THE PROBLEM: The response should be the lines of the data, starting at the first and ending at the one that contains "The predicted pose", copied without change.

Dataset entries:

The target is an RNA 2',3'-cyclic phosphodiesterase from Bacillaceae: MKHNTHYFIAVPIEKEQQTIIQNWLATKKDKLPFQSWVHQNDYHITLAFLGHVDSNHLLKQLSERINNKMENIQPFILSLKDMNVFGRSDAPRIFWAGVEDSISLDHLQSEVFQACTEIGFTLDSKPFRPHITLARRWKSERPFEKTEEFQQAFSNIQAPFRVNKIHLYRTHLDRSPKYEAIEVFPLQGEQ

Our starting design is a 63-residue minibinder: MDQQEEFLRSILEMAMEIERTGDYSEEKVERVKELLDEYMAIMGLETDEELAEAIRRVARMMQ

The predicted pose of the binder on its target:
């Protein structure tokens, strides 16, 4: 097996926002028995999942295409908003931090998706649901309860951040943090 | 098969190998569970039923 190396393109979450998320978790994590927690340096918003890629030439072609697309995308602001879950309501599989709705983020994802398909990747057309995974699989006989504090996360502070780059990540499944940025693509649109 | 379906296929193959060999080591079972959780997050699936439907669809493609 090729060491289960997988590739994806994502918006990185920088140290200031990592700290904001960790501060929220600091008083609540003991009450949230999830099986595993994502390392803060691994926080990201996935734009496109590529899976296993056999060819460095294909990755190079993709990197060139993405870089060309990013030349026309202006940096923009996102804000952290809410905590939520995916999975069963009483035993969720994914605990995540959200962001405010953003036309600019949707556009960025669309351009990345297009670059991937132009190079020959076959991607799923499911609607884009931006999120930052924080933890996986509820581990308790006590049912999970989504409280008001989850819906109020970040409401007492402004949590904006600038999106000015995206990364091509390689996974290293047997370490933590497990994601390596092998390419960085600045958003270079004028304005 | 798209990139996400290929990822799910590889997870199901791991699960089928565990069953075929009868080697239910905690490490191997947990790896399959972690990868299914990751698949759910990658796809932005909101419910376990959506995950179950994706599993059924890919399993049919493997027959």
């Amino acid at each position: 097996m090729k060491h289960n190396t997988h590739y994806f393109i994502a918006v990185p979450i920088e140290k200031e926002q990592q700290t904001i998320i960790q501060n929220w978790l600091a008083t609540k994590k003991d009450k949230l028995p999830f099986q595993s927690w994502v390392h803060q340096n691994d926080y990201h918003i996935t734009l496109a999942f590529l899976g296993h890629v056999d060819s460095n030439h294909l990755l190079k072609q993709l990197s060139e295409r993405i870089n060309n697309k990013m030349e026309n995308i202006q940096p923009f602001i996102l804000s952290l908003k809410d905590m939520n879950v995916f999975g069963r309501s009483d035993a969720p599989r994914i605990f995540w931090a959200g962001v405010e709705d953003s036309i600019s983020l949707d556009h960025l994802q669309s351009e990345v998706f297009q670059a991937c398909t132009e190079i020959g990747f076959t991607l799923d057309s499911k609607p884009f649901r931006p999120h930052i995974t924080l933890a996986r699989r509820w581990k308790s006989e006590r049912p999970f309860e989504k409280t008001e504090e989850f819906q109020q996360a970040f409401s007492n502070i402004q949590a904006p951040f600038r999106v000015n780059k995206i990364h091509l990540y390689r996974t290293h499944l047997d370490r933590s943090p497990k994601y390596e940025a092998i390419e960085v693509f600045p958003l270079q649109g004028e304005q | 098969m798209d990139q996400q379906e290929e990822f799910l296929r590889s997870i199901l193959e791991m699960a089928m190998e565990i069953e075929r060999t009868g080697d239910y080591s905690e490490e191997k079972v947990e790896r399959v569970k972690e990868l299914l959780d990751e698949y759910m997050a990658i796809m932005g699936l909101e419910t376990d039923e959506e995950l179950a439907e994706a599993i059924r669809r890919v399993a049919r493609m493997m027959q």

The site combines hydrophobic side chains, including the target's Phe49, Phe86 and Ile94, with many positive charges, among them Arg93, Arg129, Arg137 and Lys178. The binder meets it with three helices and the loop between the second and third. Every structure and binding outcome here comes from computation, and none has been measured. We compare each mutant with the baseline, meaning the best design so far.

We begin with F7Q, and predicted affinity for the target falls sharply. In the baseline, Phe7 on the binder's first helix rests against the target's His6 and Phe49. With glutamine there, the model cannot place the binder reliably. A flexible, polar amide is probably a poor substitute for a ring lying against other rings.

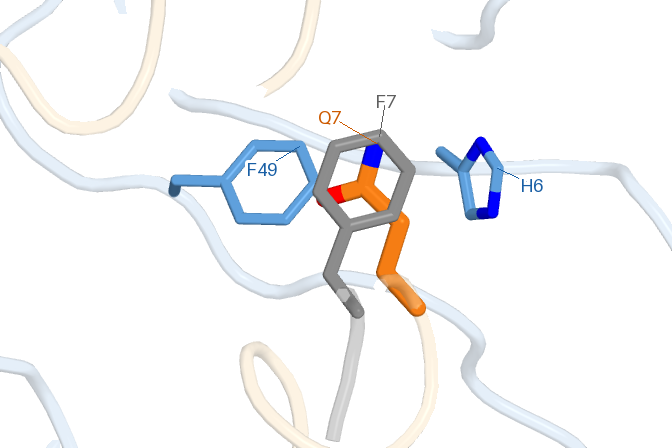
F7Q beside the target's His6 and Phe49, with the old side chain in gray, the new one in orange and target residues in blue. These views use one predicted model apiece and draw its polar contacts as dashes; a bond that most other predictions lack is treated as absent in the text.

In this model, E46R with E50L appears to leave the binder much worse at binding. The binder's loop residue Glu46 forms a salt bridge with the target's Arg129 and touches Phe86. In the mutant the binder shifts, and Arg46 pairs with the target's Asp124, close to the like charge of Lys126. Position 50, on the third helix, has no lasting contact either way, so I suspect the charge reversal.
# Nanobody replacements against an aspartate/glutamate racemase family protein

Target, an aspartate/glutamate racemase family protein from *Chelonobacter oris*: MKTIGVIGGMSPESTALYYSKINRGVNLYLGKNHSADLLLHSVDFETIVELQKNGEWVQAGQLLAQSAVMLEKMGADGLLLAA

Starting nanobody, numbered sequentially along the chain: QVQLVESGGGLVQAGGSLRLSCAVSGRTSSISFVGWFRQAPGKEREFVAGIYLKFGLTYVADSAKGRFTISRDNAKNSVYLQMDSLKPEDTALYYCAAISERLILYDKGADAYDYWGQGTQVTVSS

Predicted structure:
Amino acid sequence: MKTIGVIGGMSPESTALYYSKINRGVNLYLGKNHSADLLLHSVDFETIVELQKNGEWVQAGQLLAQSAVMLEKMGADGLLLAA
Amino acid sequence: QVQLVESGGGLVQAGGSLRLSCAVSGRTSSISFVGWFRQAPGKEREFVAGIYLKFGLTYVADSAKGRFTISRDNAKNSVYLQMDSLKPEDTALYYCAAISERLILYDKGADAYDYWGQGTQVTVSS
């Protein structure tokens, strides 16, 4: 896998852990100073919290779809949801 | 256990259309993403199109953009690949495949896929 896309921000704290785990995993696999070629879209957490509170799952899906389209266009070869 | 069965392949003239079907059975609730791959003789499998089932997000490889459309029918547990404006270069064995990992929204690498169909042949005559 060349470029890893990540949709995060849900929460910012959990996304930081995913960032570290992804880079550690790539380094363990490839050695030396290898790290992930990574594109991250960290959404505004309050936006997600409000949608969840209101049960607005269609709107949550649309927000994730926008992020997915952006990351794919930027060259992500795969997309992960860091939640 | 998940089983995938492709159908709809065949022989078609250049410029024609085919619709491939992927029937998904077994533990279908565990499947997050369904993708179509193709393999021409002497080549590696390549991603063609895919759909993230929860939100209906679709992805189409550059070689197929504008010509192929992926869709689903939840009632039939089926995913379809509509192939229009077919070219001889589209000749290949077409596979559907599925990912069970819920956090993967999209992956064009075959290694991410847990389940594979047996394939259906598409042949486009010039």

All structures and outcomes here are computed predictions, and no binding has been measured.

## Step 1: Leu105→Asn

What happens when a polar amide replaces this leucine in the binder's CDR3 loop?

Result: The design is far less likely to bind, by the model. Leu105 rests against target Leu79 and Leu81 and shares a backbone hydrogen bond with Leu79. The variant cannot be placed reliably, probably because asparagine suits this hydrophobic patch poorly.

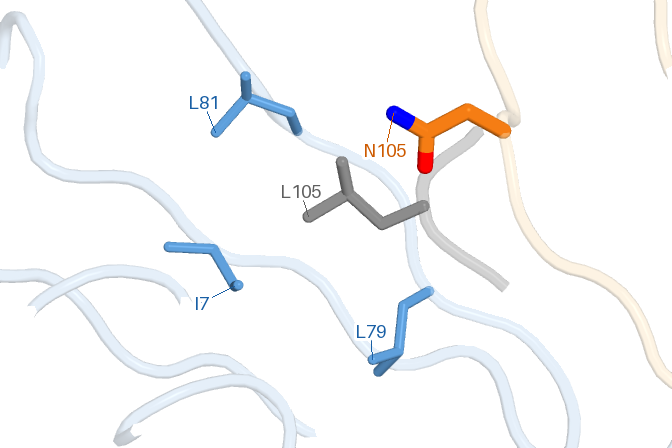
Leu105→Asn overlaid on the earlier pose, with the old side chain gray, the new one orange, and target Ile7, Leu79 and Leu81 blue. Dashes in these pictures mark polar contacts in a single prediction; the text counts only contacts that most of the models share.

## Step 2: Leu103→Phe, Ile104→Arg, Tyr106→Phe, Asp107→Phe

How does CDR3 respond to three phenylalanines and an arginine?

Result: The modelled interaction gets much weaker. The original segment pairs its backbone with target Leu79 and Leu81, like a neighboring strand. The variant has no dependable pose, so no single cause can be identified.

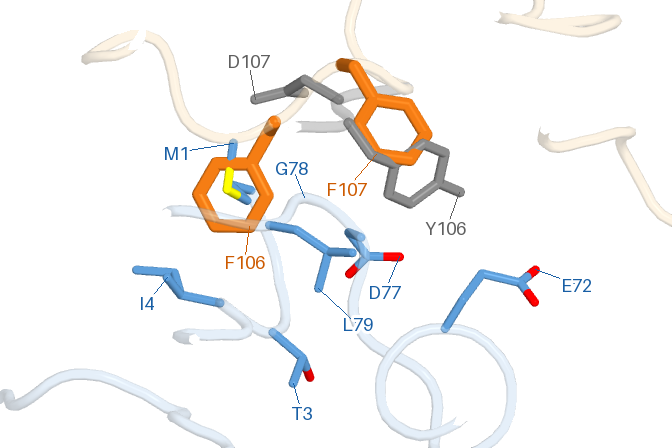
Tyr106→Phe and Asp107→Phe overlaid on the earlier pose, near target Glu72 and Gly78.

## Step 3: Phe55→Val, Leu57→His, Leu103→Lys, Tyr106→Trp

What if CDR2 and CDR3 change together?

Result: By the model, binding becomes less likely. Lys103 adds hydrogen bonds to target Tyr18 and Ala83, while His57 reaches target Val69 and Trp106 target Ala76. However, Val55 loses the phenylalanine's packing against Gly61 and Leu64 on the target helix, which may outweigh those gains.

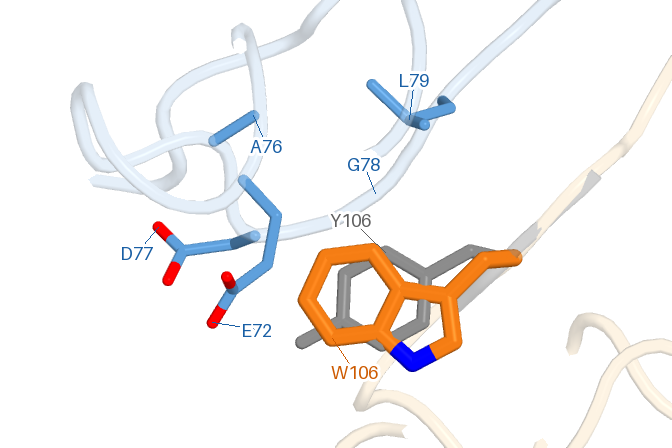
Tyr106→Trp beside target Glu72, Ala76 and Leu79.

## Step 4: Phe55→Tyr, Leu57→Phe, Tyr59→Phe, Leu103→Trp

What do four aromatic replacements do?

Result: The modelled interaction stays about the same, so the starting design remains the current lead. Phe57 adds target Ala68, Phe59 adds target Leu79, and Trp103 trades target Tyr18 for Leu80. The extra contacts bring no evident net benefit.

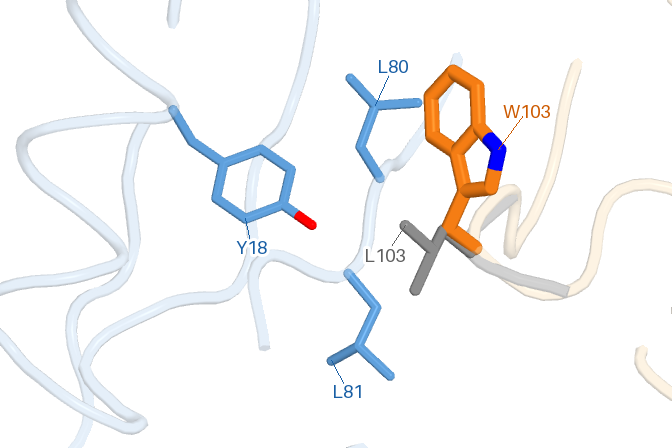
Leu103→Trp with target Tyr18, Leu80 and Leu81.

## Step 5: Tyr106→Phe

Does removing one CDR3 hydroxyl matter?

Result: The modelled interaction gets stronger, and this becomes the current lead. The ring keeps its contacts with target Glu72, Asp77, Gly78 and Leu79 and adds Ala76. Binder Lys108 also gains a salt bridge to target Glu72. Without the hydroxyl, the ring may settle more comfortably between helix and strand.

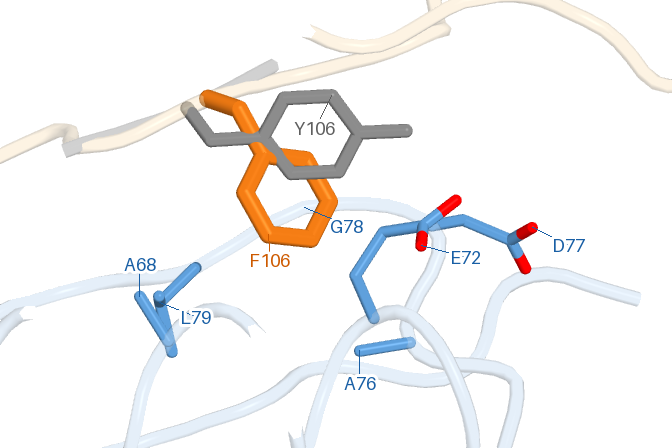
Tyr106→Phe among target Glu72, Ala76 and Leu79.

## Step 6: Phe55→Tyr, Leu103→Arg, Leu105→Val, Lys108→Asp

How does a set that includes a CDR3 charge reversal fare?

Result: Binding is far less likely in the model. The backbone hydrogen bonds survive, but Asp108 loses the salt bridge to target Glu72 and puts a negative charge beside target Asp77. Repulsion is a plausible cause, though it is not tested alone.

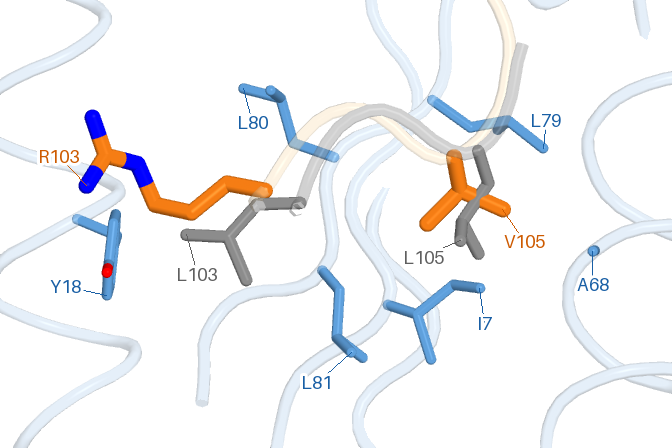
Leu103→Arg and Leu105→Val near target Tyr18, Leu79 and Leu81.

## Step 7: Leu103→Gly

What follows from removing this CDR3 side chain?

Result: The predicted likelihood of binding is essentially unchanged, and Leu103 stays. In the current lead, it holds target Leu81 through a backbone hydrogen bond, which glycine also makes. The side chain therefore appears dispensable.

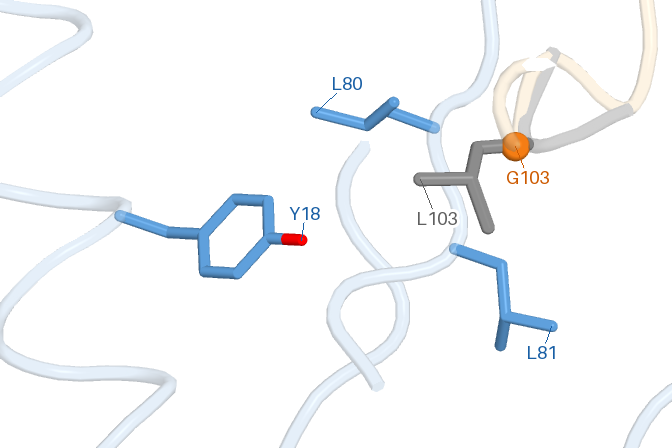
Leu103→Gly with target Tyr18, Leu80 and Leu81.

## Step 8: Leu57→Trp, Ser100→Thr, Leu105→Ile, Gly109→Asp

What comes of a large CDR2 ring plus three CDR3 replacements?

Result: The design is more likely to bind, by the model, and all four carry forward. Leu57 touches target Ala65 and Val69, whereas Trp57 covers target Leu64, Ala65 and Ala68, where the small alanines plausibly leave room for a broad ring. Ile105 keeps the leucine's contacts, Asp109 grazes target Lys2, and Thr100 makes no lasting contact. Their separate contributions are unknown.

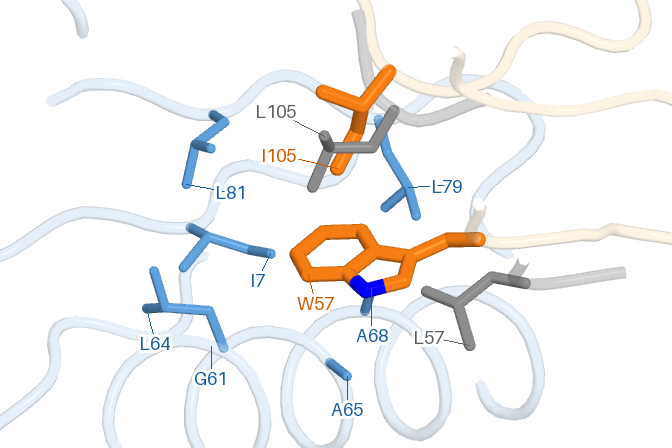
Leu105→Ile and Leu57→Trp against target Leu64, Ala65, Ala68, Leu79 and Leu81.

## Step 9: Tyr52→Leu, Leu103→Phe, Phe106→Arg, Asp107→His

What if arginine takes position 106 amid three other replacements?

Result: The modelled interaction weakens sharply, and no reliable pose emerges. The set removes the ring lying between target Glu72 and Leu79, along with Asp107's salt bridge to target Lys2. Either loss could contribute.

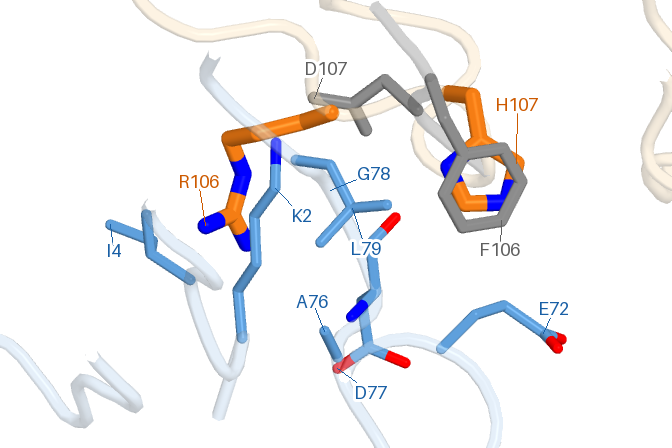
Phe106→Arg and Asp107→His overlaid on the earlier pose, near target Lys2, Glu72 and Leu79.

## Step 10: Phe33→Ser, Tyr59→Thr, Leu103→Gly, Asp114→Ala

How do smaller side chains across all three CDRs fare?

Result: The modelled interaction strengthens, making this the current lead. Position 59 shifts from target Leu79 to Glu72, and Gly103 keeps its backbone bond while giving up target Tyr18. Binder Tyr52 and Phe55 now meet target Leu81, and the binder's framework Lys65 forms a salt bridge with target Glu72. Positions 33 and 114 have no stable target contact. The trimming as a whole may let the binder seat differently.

THE ANSWER:
The target is an RNA 2',3'-cyclic phosphodiesterase from Bacillaceae: MKHNTHYFIAVPIEKEQQTIIQNWLATKKDKLPFQSWVHQNDYHITLAFLGHVDSNHLLKQLSERINNKMENIQPFILSLKDMNVFGRSDAPRIFWAGVEDSISLDHLQSEVFQACTEIGFTLDSKPFRPHITLARRWKSERPFEKTEEFQQAFSNIQAPFRVNKIHLYRTHLDRSPKYEAIEVFPLQGEQ

Our starting design is a 63-residue minibinder: MDQQEEFLRSILEMAMEIERTGDYSEEKVERVKELLDEYMAIMGLETDEELAEAIRRVARMMQ

The predicted pose of the binder on its target:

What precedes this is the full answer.